Wang Huawei, Ye Yujia, Wan Wen, Wang Luqiao, Li Ruijie, Li Longjun, Yang Lihong, Yang Lai, Gu Yajuan, Dong Ling, Meng Zhaohui
Laboratory of Molecular Cardiology, Department of Cardiology, The First Affiliated Hospital of Kunming Medical University, Kunming, China.
Front Pharmacol. 2019 Aug 23;10:923. doi: 10.3389/fphar.2019.00923. eCollection 2019.
Xinmailong (XML), a bioactive composite extracted from , has been widely used to treat cardiovascular diseases such as congestive heart failure. However, it is unclear whether XML has antiplatelet and antithrombotic effects. The effects of XML on agonist-induced platelet aggregation, adhesion and spreading, granule secretion, integrin α II bβ3 activation, and thrombus formation were evaluated. Phosphorylation of Syk, PLCγ2, Akt, GSK3β, and MAPK signaling molecules was also studied on agonist-induced platelets. In addition, the antithrombotic effects of XML were observed using an acute pulmonary thrombosis mouse model. XML dose-dependently inhibited platelet aggregation and granule secretion induced by thrombin, collagen, and arachidonic acid (AA). XML also greatly reduced platelet adhesion and spreading on both collagen- and fibrinogen-coated surfaces. Biochemical analysis revealed that XML inhibited thrombin-, collagen-, and AA-induced phosphorylation of Syk, PLCγ2, Akt, GSK3β, and MAPK. Additionally, XML significantly inhibited thrombus formation in a collagen-epinephrine-induced acute pulmonary thrombosis mouse model. Here, we provide the first report showing that XML inhibits platelet function and that it possesses antithrombotic activity. This suggests that XML could be a potential therapeutic candidate to prevent or treat platelet-related cardiovascular diseases.
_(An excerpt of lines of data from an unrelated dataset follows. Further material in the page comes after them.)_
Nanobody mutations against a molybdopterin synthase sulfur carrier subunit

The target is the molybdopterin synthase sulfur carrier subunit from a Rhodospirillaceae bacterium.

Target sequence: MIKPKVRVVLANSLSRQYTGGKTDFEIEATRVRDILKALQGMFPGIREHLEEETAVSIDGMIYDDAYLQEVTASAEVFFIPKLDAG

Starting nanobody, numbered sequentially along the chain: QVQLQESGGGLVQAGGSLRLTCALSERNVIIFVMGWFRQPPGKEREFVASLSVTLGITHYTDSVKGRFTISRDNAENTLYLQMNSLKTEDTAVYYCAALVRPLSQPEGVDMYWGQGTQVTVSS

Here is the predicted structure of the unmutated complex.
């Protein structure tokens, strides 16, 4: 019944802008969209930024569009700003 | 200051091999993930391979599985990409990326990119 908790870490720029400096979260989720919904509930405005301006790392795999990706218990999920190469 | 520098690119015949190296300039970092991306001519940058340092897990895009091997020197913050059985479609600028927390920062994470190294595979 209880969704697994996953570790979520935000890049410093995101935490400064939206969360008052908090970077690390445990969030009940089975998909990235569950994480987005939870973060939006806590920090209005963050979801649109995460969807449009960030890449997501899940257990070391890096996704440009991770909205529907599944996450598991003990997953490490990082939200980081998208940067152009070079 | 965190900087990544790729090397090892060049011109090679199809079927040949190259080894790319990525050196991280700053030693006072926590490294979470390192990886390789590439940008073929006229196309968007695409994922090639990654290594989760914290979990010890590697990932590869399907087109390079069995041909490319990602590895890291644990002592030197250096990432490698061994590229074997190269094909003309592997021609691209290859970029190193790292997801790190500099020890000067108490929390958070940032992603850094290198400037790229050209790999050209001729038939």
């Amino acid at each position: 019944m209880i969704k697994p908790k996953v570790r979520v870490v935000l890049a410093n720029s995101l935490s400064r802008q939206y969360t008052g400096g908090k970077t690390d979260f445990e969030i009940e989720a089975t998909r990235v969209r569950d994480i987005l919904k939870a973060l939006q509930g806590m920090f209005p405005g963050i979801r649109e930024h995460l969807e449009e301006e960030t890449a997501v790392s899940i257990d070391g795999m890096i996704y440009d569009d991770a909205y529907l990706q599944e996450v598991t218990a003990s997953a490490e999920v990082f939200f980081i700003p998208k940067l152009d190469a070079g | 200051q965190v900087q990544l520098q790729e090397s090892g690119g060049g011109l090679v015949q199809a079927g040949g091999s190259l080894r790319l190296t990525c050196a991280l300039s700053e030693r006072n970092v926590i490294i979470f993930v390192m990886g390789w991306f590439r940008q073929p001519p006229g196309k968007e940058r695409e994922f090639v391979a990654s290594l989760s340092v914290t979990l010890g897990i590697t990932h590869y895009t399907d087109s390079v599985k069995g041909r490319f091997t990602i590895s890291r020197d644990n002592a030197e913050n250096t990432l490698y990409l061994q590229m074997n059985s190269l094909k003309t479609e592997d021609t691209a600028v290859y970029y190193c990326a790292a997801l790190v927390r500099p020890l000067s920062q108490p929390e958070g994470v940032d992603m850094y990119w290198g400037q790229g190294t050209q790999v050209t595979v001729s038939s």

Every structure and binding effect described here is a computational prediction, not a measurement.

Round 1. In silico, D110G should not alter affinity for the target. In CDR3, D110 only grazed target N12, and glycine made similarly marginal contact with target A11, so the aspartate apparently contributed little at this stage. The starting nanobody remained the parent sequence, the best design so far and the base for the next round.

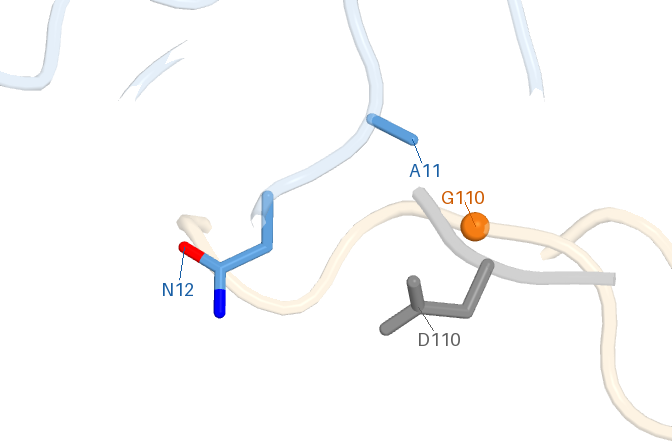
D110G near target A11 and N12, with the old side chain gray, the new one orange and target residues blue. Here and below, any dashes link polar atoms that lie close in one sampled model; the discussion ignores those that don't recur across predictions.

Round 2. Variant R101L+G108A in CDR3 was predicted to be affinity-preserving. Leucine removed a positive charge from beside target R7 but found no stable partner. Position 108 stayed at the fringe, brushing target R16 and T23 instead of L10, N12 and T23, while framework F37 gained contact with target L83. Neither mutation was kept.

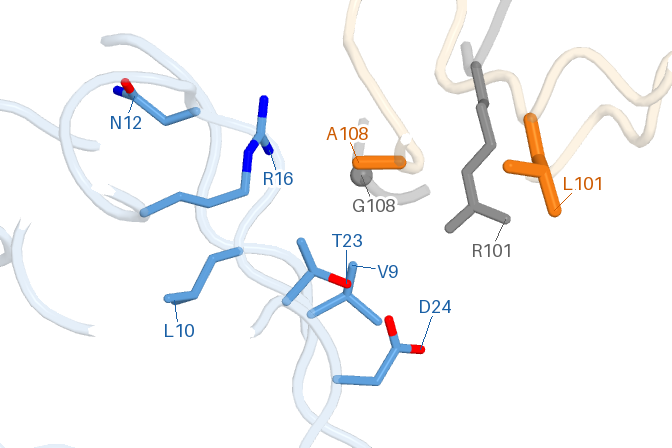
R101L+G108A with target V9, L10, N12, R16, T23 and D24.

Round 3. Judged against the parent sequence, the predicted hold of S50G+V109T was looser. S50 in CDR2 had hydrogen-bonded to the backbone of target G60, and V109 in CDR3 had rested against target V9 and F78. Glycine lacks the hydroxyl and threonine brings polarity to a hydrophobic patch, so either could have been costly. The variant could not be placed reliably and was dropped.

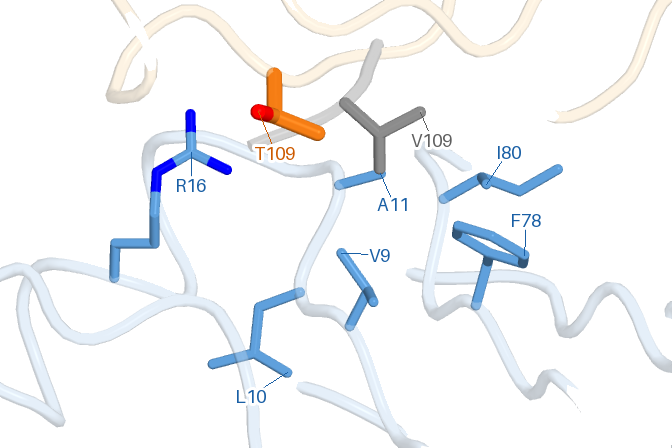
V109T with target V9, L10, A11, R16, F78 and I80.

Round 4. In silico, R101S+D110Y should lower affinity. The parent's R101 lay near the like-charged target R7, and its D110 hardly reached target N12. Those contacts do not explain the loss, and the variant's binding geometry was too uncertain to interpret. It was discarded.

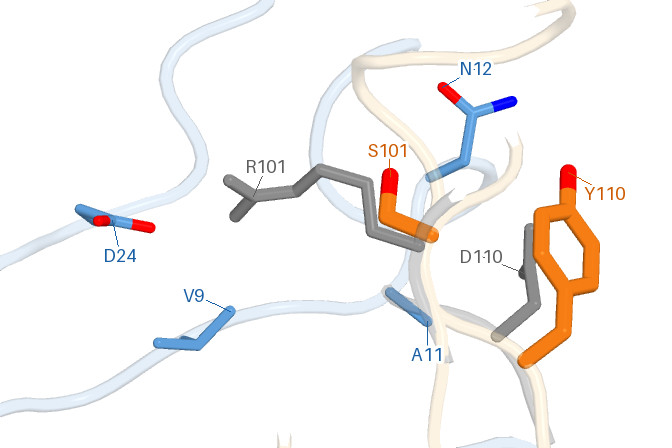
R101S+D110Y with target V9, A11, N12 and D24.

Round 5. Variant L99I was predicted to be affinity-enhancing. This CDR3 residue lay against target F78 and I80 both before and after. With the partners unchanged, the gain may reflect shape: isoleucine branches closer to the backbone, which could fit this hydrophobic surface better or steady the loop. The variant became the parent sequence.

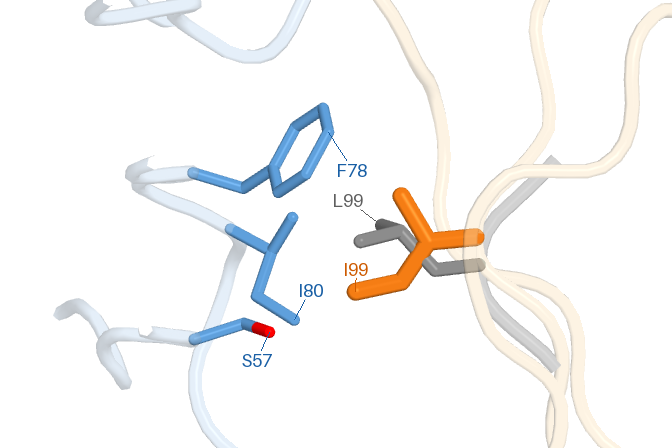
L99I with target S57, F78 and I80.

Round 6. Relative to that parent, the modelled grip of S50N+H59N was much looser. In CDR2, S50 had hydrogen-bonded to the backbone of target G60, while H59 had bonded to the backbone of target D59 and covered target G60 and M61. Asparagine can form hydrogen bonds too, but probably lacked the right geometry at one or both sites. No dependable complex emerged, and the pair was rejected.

心脉隆(XML)是一种从……中提取的生物活性复合物,已被广泛用于治疗充血性心力衰竭等心血管疾病。然而,XML是否具有抗血小板和抗血栓作用尚不清楚。评估了XML对激动剂诱导的血小板聚集、黏附与铺展、颗粒分泌、整合素αIIbβ3激活以及血栓形成的影响。还研究了XML对激动剂诱导的血小板中Syk、PLCγ2、Akt、GSK3β和MAPK信号分子磷酸化的影响。此外,使用急性肺血栓小鼠模型观察了XML的抗血栓作用。XML剂量依赖性地抑制凝血酶、胶原蛋白和花生四烯酸(AA)诱导的血小板聚集和颗粒分泌。XML还显著减少了血小板在胶原蛋白和纤维蛋白原包被表面的黏附与铺展。生化分析表明,XML抑制凝血酶、胶原蛋白和AA诱导的Syk、PLCγ2、Akt、GSK3β和MAPK磷酸化。此外,在胶原蛋白-肾上腺素诱导的急性肺血栓小鼠模型中,XML显著抑制血栓形成。在此,我们首次报道表明XML抑制血小板功能并具有抗血栓活性。这表明XML可能是预防或治疗血小板相关心血管疾病的潜在治疗候选物。